1. Deemed Dividend under Section 2(22)(e) of the Income Tax Act, 1961:
The primary issue revolves around whether the amount of ?10,82,10,904/- received by the assessee from M/s Equator Investments Pvt. Ltd. (EIPL) qualifies as deemed dividend under Section 2(22)(e) of the Income Tax Act, 1961.

- Assessee's Argument: The assessee argued that the amount received from EIPL was in the ordinary course of business, as EIPL is an investment company, and hence, does not fall under the definition of dividend. Additionally, the assessee contended that it is not a shareholder of EIPL, and therefore, Section 2(22)(e) cannot be applied.

- Revenue's Argument: The Revenue contended that EIPL is not a lending concern and that the voting power of common shareholders in both companies exceeds 10%, making Section 2(22)(e) applicable.

- Tribunal's Findings:
- Shareholding Analysis: The Tribunal observed that the assessee (NHBPL) does not hold any shares in EIPL. The shareholding pattern of both companies indicated that the assessee is neither a registered nor beneficial shareholder of EIPL.
- Judicial Precedents: The Tribunal referred to several judicial pronouncements, including the Supreme Court's decision in the case of Ankitech Pvt. Ltd., which clarified that deemed dividend provisions apply only if the recipient is a registered shareholder. Similar views were upheld by the Bombay High Court in the case of Impact Containers Ltd., and the Karnataka High Court in the case of Sarva Equity (P) Ltd.
- Nature of Transactions: The Tribunal noted that the transactions between the group companies were in the nature of current and inter-banking accounts, containing both receipts and payments. Such transactions cannot be regarded as loans and advances for the purpose of deemed dividend under Section 2(22)(e).

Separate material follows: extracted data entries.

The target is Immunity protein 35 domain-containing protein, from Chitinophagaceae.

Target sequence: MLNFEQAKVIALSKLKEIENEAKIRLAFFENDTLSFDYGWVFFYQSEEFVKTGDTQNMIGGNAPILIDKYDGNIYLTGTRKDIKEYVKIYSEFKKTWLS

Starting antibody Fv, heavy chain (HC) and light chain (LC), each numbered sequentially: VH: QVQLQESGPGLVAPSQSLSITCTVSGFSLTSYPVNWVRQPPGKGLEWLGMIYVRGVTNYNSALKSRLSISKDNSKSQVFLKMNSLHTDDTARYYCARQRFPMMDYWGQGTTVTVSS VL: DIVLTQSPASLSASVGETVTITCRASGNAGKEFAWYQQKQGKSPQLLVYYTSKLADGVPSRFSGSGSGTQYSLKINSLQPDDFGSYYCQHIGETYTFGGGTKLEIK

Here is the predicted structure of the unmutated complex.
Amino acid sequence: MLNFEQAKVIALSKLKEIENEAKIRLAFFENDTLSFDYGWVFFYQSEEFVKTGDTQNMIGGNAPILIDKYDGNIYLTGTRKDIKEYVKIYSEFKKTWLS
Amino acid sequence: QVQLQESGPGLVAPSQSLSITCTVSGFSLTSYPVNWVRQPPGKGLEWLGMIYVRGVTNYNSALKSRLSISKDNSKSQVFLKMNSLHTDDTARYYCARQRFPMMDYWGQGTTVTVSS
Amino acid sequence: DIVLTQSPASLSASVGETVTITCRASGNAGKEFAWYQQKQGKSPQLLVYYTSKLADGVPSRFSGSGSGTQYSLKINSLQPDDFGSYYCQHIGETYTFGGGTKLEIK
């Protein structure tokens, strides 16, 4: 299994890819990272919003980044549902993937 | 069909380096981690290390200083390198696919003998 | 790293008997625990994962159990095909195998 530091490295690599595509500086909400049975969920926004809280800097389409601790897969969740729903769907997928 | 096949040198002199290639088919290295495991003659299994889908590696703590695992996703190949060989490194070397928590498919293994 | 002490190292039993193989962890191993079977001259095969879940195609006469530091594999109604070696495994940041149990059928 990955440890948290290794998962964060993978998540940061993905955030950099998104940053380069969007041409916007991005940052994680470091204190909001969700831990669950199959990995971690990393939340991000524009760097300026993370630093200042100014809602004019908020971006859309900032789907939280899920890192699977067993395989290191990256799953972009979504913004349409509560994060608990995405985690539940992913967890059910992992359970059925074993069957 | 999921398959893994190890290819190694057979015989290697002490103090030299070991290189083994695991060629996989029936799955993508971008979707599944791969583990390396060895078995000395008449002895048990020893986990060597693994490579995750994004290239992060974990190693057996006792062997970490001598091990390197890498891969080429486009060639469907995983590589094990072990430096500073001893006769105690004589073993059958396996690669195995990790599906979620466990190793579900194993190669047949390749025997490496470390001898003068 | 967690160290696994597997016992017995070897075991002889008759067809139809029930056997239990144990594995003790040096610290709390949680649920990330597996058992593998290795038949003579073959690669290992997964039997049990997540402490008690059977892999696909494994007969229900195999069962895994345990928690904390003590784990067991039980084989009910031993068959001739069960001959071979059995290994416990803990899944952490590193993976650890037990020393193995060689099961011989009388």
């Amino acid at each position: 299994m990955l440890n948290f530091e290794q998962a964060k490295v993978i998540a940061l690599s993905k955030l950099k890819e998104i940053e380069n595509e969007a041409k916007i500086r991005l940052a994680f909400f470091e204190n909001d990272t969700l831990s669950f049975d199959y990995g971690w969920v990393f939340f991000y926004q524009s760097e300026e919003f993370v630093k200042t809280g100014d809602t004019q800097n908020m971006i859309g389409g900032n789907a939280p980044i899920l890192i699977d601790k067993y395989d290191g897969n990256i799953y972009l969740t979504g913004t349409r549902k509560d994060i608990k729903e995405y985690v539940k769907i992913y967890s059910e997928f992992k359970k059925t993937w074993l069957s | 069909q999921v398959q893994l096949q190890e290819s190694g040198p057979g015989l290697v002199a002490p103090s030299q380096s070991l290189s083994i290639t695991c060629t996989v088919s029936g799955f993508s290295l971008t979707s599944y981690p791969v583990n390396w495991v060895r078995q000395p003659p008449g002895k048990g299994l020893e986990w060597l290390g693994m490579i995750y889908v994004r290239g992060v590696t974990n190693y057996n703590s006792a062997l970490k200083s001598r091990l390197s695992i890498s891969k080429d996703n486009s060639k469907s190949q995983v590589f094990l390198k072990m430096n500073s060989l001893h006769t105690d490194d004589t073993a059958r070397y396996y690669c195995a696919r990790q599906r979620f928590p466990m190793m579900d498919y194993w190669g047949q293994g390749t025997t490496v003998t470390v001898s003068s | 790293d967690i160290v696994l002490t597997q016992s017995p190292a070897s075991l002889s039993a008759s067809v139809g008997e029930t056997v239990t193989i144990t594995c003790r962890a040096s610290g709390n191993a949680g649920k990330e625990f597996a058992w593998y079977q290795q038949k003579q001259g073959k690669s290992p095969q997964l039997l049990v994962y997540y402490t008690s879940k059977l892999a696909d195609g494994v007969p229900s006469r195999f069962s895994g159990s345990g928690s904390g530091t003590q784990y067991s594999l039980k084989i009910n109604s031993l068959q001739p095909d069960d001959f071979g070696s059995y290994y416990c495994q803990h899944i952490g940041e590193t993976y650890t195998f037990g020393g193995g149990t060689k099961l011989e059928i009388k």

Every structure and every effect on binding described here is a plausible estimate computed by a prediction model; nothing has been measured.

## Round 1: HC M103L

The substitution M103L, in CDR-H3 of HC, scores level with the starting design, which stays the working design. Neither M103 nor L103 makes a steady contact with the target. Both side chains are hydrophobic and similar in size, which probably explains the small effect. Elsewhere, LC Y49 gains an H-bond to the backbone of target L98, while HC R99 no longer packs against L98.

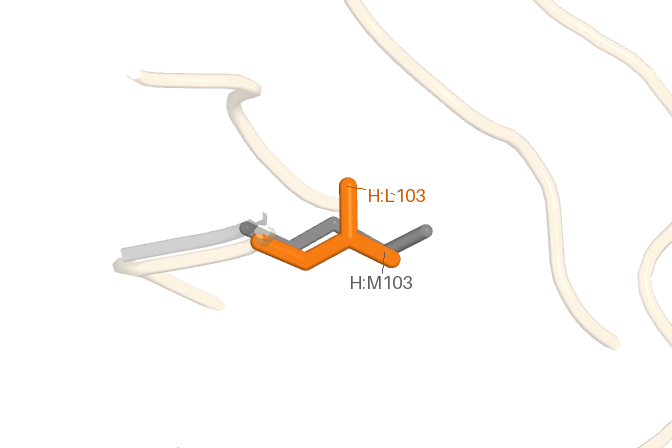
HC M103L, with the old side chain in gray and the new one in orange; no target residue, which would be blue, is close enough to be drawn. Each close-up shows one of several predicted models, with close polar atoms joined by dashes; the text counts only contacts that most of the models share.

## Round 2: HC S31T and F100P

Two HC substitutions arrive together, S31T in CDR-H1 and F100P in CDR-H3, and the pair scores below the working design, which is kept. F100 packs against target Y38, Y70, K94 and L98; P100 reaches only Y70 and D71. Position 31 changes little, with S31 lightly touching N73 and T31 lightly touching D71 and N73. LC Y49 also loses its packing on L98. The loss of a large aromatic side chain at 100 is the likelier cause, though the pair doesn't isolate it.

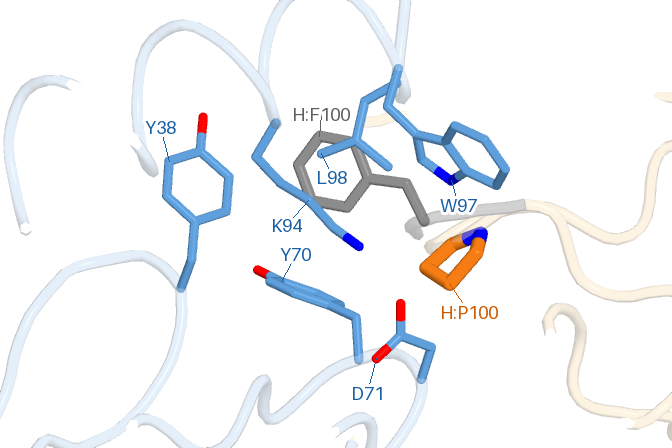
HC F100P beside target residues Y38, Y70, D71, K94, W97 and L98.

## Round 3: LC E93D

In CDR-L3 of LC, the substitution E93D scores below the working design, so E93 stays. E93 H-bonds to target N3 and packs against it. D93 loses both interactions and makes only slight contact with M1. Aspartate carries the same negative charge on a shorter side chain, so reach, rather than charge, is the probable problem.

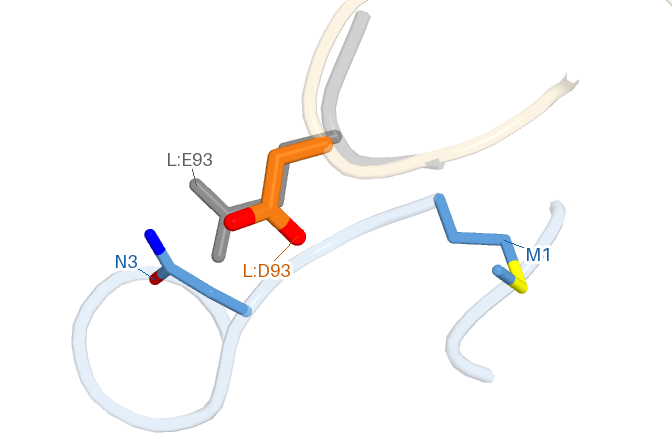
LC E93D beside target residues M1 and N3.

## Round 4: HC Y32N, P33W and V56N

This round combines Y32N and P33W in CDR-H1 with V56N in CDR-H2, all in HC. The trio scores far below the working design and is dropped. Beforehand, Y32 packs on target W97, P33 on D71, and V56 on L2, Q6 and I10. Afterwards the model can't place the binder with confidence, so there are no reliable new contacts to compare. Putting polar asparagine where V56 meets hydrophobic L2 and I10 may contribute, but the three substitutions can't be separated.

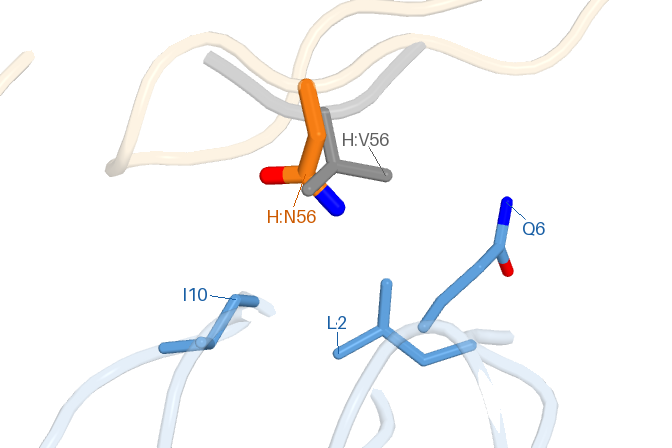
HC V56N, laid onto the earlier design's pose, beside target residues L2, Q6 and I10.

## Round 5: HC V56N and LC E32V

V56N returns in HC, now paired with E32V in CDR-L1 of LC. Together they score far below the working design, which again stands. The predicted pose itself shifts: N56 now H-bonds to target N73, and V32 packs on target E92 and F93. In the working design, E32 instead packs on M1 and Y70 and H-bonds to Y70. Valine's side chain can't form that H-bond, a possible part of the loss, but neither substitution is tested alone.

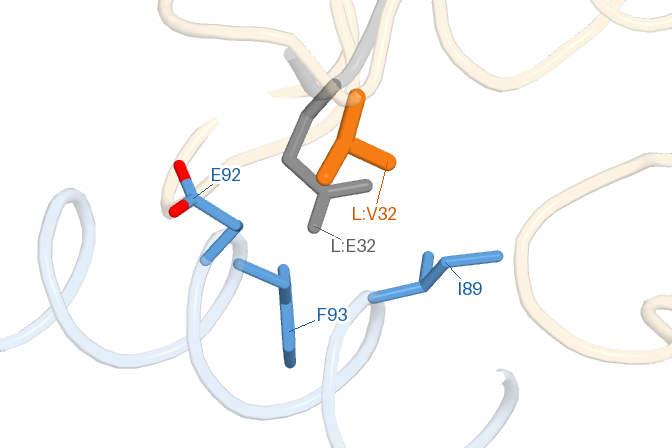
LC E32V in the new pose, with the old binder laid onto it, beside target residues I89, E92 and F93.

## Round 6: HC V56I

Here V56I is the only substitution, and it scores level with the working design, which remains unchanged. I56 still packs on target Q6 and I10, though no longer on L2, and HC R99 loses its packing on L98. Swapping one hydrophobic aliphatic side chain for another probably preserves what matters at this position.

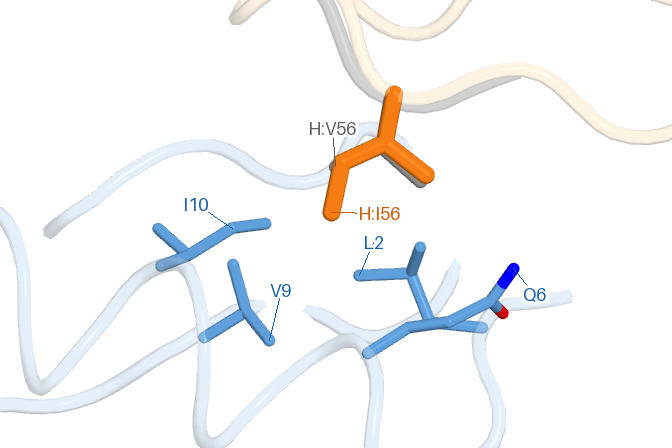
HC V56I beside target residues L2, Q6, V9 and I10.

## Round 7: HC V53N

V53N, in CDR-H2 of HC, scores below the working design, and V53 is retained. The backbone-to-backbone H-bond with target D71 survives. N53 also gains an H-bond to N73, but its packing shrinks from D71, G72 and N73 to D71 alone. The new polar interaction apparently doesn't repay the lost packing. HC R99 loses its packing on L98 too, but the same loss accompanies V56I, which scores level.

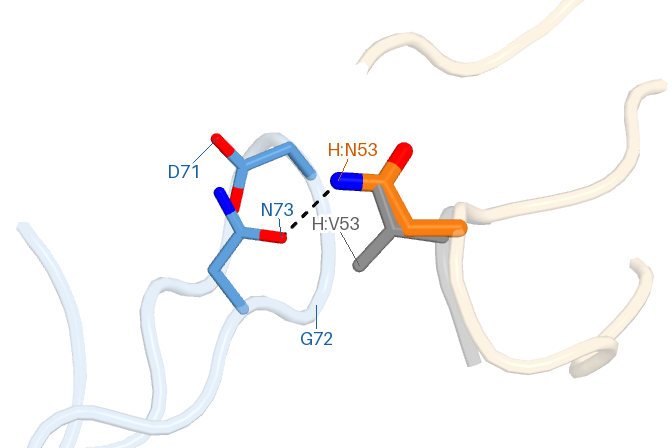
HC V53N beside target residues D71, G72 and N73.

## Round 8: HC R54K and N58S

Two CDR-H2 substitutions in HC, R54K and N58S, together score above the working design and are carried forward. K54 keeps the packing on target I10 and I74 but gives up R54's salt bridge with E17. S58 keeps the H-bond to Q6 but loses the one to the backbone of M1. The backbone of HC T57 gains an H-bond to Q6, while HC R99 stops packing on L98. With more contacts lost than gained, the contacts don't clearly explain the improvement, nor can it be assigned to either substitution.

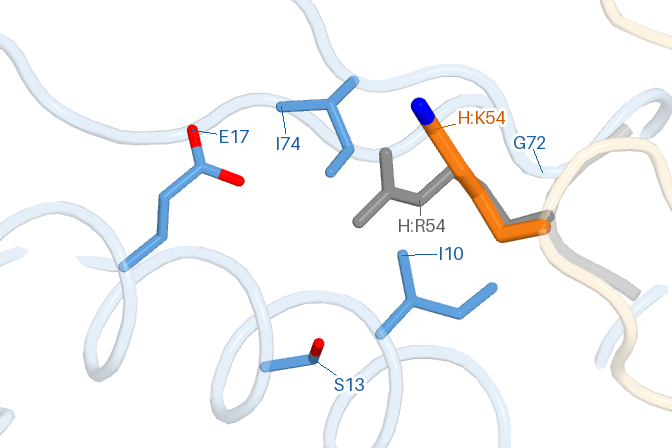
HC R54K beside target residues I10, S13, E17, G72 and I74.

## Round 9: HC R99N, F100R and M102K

Based on these findings, the Tribunal concluded that since the assessee is neither a registered nor a beneficial shareholder of EIPL, the provisions of Section 2(22)(e) do not apply. Consequently, the addition made by the Assessing Officer (AO) was deleted.

2. Applicability of interest under Sections 234B and 234C of the Income Tax Act, 1961:
The assessee challenged the charging of interest under Sections 234B and 234C.

- Tribunal's Findings: Since the primary addition under Section 2(22)(e) was deleted, the consequential interest charged under Sections 234B and 234C was also not sustainable. Therefore, the Tribunal held that the interest charged under these sections should be deleted.

3. Initiation of penalty proceedings under Section 271(1)(c) of the Income Tax Act, 1961:
The assessee also contested the initiation of penalty proceedings under Section 271(1)(c).

- Tribunal's Findings: Given that the primary addition under Section 2(22)(e) was deleted, the basis for initiating penalty proceedings under Section 271(1)(c) no longer existed. Hence, the Tribunal held that the initiation of penalty proceedings was not justified.

Conclusion:
The Tribunal allowed the appeal of the assessee, concluding that the amount received from EIPL does not constitute deemed dividend under Section 2(22)(e) since the assessee is neither a registered nor beneficial shareholder of EIPL. Consequently, the interest charged under Sections 234B and 234C and the initiation of penalty proceedings under Section 271(1)(c) were also not justified. The appeal was decided in favor of the assessee.